Al principio, en el año 2000, le llamamos “marcha” y continuamos con ese nombre hasta que reflexionamos acerca de la cercanía de la palabra con actividades militares, la última que se realizó bajo ese nombre fue en 2006 cuando se convocó a la “marcha de luto” para protestar por los crímenes de odio que cobraban la vida de muchas personas de la diversidad sexual, específicamente de la comunidad trans que era la más afectadas.

En el 2007, para cambiar el sentido de dolor por uno de festividad, se le cambió el concepto para realizar un “Desfile Alegórico” que, sin descuidar las reivindicaciones sociales, sirviera para motivar la celebración de las diversidades como una forma de vencer la homofobia interna y la transfobia, con la esperanza de que, al sentirse bien con la propia sexualidad, se lograra que cada participante se motivara a defender sus derechos en la vida cotidiana.
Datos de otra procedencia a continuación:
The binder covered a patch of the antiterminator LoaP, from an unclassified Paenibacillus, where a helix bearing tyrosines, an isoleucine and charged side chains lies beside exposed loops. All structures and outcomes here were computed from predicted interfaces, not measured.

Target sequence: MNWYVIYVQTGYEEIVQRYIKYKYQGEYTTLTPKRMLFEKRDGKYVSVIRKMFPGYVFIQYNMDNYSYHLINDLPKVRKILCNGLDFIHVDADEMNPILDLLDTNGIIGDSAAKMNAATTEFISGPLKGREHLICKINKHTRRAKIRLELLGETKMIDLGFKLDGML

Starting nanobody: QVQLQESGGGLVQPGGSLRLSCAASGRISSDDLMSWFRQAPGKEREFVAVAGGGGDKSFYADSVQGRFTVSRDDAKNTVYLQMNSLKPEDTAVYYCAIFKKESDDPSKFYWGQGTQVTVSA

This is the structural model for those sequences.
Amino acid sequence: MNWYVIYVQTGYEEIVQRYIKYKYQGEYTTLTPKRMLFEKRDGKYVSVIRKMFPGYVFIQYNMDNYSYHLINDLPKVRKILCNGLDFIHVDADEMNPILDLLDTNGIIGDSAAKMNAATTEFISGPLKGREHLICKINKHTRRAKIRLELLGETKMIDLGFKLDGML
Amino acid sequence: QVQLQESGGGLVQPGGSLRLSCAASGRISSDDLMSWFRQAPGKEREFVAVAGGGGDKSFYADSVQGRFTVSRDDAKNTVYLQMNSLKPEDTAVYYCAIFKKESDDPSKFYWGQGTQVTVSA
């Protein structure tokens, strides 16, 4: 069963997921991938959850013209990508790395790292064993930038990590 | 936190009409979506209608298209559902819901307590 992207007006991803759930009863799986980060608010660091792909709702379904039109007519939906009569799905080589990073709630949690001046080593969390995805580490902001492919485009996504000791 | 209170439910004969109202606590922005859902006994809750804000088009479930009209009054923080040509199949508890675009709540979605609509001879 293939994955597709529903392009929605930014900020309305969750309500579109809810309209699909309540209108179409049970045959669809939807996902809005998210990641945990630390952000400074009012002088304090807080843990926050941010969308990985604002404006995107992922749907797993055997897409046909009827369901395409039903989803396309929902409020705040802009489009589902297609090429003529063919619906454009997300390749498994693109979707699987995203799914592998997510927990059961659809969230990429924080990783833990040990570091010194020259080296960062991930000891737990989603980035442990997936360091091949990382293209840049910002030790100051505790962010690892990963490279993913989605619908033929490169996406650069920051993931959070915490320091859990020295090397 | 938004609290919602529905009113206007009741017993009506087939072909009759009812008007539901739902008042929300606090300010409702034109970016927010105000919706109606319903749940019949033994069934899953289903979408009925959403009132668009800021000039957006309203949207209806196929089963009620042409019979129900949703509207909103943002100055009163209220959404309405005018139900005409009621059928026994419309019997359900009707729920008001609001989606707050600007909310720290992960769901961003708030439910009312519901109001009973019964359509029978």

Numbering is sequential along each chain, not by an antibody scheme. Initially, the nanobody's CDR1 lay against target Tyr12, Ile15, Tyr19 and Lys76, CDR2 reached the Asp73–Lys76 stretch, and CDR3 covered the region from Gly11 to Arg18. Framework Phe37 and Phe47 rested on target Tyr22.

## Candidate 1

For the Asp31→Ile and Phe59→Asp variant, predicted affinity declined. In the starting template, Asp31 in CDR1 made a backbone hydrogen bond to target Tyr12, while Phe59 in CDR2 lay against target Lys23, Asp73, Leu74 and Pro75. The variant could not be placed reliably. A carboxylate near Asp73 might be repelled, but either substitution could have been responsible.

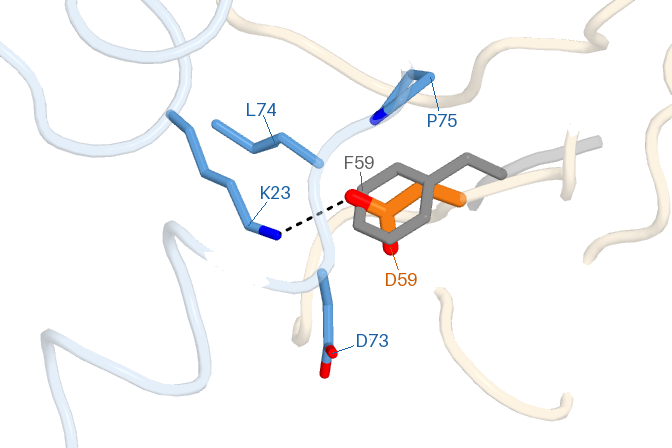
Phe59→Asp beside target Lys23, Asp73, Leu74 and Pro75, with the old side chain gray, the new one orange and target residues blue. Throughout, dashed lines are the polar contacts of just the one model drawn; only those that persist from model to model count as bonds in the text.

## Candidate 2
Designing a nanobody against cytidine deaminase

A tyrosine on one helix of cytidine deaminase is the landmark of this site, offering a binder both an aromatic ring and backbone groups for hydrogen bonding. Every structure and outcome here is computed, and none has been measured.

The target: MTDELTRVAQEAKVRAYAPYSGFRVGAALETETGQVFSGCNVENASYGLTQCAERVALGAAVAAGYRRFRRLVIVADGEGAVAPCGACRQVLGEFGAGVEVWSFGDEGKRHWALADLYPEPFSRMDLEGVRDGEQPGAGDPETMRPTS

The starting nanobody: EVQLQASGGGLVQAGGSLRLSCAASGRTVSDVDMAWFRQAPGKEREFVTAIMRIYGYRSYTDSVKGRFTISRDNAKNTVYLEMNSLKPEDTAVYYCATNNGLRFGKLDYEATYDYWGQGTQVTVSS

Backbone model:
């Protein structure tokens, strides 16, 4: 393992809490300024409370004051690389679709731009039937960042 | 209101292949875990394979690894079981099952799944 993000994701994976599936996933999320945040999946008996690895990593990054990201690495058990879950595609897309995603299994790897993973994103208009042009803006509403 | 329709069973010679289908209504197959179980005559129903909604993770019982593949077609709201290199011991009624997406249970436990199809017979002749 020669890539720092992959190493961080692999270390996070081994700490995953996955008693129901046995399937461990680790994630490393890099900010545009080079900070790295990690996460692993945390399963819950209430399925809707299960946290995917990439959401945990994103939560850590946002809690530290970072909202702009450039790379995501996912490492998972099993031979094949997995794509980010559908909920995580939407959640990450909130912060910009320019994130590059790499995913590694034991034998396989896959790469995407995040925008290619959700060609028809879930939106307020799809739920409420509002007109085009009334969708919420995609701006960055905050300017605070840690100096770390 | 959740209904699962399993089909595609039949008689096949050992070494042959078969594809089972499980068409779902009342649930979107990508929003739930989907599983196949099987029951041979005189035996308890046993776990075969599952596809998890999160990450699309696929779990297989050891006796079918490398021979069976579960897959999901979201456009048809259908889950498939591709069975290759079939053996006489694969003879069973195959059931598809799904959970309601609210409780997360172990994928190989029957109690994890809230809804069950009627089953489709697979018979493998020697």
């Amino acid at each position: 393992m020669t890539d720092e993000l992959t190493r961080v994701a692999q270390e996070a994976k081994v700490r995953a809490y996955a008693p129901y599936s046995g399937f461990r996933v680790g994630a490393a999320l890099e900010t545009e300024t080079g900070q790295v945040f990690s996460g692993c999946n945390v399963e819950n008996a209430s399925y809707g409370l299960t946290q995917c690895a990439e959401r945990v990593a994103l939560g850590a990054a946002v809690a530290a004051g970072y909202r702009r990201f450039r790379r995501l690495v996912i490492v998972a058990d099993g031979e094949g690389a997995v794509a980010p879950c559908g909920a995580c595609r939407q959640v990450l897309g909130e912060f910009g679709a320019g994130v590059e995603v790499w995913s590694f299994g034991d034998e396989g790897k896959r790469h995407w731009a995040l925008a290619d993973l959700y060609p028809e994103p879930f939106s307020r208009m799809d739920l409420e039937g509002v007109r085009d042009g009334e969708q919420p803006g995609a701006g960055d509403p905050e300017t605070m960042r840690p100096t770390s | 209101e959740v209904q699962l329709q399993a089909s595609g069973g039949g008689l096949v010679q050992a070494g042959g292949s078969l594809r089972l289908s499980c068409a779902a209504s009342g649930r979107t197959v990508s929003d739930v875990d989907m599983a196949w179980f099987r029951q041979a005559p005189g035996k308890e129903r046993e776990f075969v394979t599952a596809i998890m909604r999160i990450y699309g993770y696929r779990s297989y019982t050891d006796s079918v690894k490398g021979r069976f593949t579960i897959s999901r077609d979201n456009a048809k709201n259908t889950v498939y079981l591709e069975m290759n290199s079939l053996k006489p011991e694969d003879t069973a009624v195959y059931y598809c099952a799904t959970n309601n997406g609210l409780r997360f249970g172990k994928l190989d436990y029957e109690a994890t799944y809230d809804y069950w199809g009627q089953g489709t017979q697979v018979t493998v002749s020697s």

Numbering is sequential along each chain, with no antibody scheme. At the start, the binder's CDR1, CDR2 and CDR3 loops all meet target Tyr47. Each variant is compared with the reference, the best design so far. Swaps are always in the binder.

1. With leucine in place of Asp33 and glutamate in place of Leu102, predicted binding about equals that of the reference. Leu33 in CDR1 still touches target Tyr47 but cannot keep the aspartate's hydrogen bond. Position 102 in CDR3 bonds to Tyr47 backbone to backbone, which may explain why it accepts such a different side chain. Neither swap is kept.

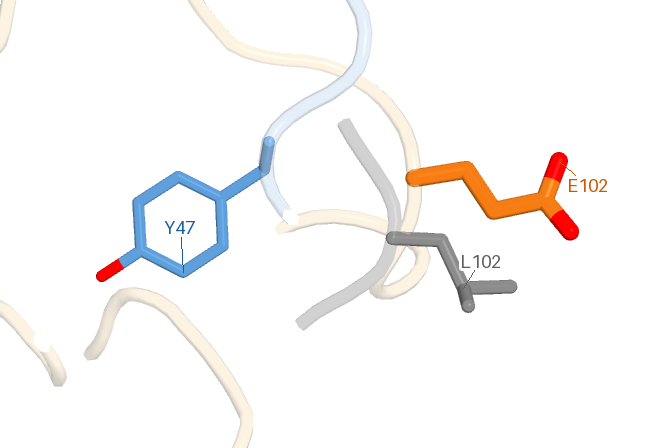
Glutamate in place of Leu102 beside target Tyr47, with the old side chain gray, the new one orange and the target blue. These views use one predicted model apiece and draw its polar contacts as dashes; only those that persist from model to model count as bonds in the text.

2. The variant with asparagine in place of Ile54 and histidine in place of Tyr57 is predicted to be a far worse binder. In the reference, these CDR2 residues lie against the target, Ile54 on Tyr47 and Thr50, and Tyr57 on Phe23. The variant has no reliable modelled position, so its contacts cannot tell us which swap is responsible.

El director de Organización de Apoyo a una Sexualidad Integral frente al Sida, OASIS, Jorge López Sologaistoa, manifestó que desde la perspectiva de la organización, ahora se le denomina “Desfile de la Diversidad Sexual e Identidad de Género”, para ser más inclusivos con todos los grupos que se representan. En cuanto a los logros, dijo que estos son visibles en la cantidad de participantes. “Transformar en fiesta lo que antes era protesta puede hacer parecer que ha disminuido el contenido político de la actividad, pero sabemos que vencer la homofobia interna es más importante y que cada quien asuma su propia postura política, aunque sea menos evidente”, puntualizó.

En sus comentarios, el activista de la Diversidad Sexual y VIH, Jorge Arreola, mostró otra opinión sobre los logros de la marcha: “Más que lograr un objetivo, han sido más desaciertos, si en un inicio se tenía algo claro, poco a poco ha ido perdiendo mérito el desfile y se ha convertido más en una caminata con un tinte festivo”. Y añadió más adelante: “Sabiendo que la comunidad gay es la más afectada por el VIH a nivel mundial, es necesario hacer énfasis en esta problemática, sin embargo no es así o yo no lo veo de esa forma. (…) Tampoco las marchas han contribuido a eliminar el estigma y la discriminación existente hacia la población gay en Guatemala”.

Marco Vinicio Loarca, director de la Asociación Somos Jóvenes Diversos en Acción – SOMOS, cree que los 15 años que lleva de existir la actividad ha cambiado en cantidad y calidad, sin embargo coincide con López en que el impacto político no ha sido el deseado al principio, los cambios en la sociedad guatemalteca se han ido dando poco a poco y el mayor logro radica en el empoderamiento que los jóvenes han ido teniendo a lo largo de estos años.

SOMOS centra su actividad en el apoyo a muchos jóvenes de la ciudad capital y del interior del país, en actividades que contribuyan a una mayor apertura hacia la comunidad de la diversidad sexual, enfocados en la no discriminación, eliminar el estigma existente y que el respeto y la tolerancia sea parte del día a día.

De la voz de los consultados parece escucharse que en los 15 años que tiene de existir el “Desfile de orgullo Gay en Guatemala”, no ha llenado las expectativas y no ha logrado los objetivos planteados inicialmente.

Será necesario que se clarifiquen y reorienten los objetivos, con un enfoque mejor definido y que responda a las necesidades de la diversidad sexual en estos tiempos. Es decir, que se pase de la mera organización de un desfile a la construcción de una estrategia mayor y más integral. Desde el Comité Organizador, que involucra a todas las organizaciones participantes, se deberá develar aquel objetivo común que las une en el desfile de este próximo sábado.